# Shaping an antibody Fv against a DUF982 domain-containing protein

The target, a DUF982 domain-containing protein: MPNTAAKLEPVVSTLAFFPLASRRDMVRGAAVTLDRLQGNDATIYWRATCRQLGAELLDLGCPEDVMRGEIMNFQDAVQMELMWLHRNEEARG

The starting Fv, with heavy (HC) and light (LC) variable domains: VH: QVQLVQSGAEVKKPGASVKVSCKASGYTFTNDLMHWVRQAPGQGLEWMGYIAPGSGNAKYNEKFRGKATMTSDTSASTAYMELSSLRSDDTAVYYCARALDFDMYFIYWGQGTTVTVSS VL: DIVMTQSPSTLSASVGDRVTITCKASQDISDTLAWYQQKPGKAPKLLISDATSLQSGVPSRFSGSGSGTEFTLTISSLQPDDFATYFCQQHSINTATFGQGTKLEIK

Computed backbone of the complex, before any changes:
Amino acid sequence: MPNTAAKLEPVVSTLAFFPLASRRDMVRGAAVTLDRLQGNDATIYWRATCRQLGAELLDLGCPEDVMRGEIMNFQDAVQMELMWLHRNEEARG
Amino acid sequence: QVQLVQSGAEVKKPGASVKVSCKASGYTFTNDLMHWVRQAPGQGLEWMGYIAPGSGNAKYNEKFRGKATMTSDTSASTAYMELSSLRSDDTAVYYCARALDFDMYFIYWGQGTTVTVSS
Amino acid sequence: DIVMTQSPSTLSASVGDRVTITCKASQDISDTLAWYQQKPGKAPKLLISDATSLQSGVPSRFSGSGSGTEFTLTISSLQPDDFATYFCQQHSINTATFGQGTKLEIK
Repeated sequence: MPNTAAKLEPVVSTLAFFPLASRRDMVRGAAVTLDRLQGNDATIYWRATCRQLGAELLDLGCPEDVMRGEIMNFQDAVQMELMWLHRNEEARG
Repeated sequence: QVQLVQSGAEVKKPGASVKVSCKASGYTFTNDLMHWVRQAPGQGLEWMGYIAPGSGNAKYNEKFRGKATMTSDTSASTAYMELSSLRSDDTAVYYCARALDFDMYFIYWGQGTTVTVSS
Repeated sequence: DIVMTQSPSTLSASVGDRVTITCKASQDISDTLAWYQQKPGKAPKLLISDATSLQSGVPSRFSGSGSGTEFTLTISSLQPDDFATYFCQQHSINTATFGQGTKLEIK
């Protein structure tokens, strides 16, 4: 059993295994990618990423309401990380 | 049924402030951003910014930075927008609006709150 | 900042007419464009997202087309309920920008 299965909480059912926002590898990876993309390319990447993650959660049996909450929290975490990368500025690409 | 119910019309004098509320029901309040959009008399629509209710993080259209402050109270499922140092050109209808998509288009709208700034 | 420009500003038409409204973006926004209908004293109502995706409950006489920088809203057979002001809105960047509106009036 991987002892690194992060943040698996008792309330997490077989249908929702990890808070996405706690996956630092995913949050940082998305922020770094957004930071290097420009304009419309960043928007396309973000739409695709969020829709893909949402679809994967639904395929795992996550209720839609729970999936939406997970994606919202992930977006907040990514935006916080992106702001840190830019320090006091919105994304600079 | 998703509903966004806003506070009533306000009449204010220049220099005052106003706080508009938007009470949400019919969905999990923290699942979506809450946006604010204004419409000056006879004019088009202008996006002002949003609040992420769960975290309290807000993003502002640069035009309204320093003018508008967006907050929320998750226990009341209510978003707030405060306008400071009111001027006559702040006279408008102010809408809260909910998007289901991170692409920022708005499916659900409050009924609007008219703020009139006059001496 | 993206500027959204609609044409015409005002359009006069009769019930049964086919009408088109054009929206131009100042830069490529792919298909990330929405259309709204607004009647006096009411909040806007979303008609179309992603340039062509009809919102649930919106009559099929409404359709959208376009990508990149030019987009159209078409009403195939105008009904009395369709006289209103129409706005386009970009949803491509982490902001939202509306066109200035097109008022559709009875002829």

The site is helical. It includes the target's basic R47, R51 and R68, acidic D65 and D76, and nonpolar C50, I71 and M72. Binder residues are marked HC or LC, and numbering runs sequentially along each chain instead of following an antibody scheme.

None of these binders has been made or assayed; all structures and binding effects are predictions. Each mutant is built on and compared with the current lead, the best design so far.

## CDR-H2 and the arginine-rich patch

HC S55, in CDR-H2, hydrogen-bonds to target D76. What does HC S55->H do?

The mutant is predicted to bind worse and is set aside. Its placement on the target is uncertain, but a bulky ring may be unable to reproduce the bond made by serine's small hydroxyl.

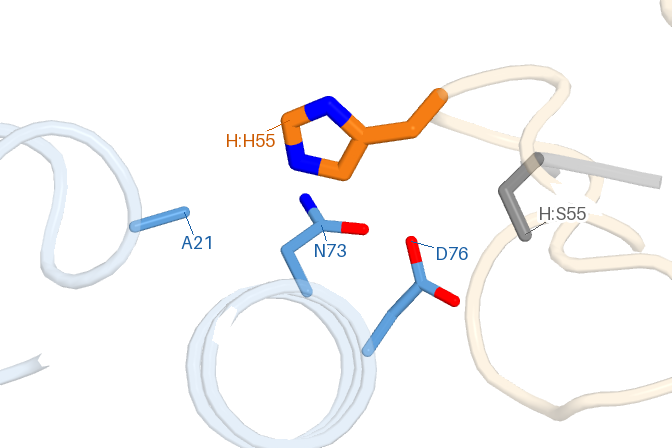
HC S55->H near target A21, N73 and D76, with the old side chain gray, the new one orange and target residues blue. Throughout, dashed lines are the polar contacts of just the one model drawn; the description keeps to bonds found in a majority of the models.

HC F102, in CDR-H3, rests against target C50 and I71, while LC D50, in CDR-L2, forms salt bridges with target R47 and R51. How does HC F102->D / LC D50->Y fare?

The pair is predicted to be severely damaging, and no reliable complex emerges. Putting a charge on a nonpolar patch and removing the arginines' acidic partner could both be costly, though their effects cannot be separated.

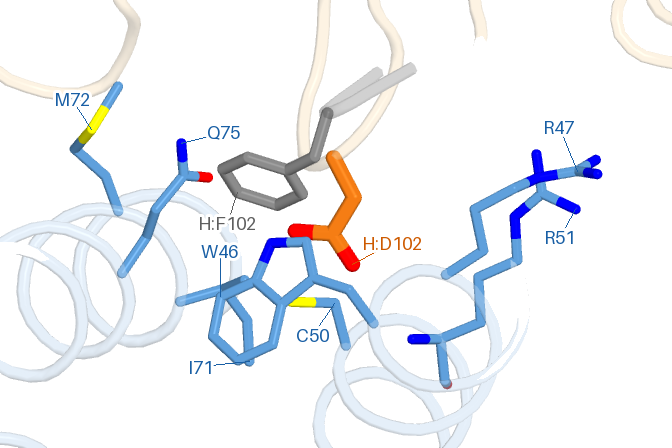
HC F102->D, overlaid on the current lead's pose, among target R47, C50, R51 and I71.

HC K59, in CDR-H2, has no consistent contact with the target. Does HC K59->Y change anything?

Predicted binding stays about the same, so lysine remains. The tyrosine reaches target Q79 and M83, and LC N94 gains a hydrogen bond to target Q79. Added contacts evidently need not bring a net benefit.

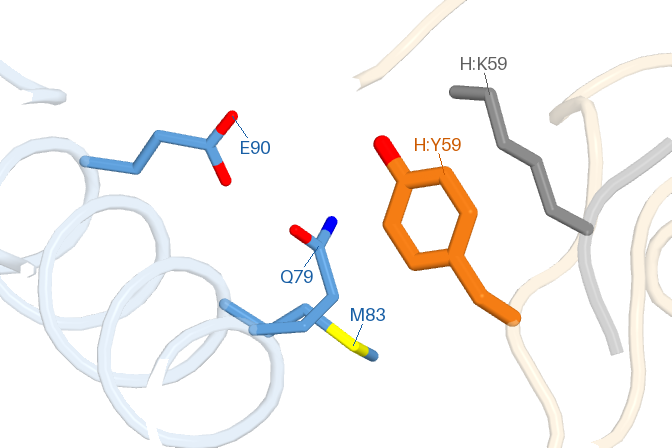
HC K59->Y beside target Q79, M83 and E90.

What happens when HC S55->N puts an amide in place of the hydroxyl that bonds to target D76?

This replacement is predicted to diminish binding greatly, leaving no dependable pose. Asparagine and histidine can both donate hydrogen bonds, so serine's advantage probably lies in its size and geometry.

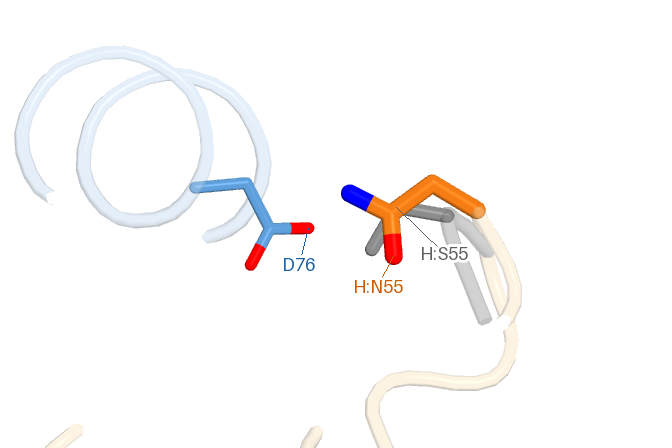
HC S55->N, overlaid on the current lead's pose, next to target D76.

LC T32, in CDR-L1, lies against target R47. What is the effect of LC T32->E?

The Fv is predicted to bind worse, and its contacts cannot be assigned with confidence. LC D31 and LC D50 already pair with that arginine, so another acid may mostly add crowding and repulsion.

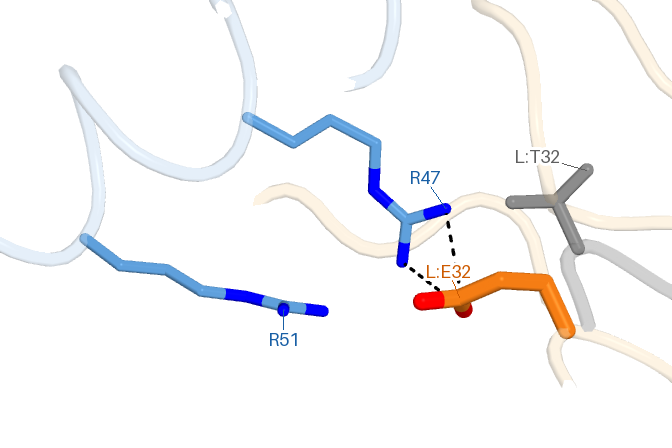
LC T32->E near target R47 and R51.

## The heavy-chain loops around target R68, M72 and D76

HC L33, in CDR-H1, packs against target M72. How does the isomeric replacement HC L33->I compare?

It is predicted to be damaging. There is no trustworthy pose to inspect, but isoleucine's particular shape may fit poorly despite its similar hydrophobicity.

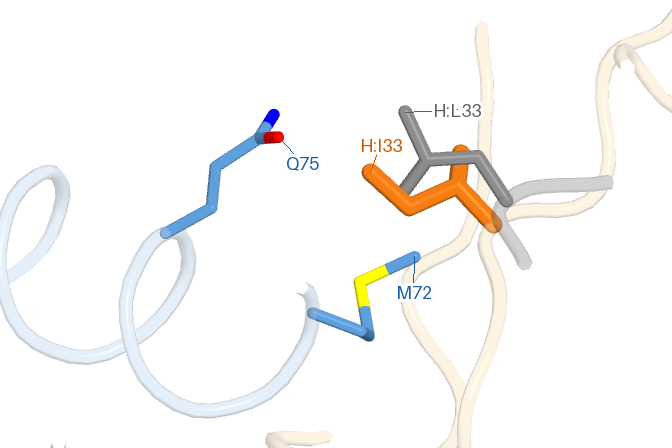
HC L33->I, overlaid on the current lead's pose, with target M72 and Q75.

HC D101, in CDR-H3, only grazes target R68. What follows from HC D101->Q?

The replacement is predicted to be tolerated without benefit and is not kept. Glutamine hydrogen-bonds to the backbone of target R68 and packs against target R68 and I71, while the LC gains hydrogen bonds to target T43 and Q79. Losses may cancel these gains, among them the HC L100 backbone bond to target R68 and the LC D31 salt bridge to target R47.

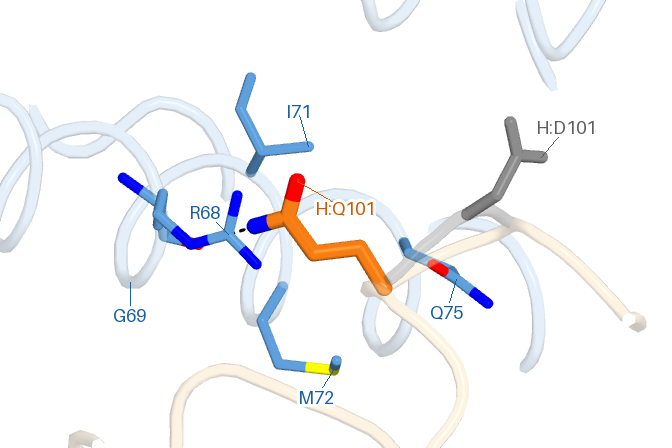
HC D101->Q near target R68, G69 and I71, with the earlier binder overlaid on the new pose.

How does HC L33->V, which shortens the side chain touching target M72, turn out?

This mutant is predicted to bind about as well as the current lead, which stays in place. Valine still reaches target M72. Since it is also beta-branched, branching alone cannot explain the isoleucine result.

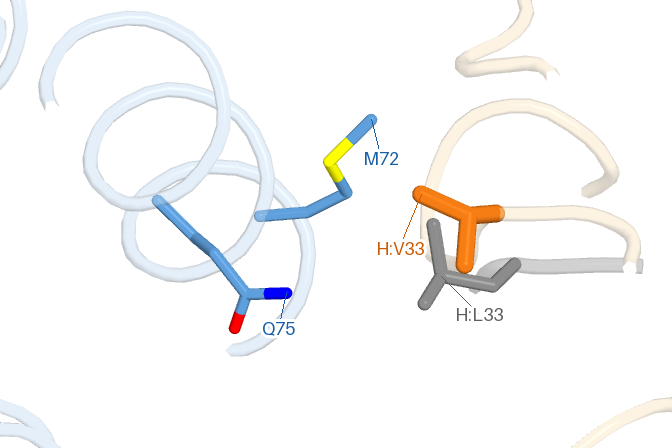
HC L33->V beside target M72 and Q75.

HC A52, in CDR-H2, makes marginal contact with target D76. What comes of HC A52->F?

* _WHAT IS EXPECTED_
Please return only the lines running from the line with "The replacement is" to the final line of the data, both included, exactly and without any pictures.

* _ANSWER_
The replacement is predicted to be tolerated without benefit and is not kept. Glutamine hydrogen-bonds to the backbone of target R68 and packs against target R68 and I71, while the LC gains hydrogen bonds to target T43 and Q79. Losses may cancel these gains, among them the HC L100 backbone bond to target R68 and the LC D31 salt bridge to target R47.

HC D101->Q near target R68, G69 and I71, with the earlier binder overlaid on the new pose.

How does HC L33->V, which shortens the side chain touching target M72, turn out?

This mutant is predicted to bind about as well as the current lead, which stays in place. Valine still reaches target M72. Since it is also beta-branched, branching alone cannot explain the isoleucine result.

HC L33->V beside target M72 and Q75.

HC A52, in CDR-H2, makes marginal contact with target D76. What comes of HC A52->F?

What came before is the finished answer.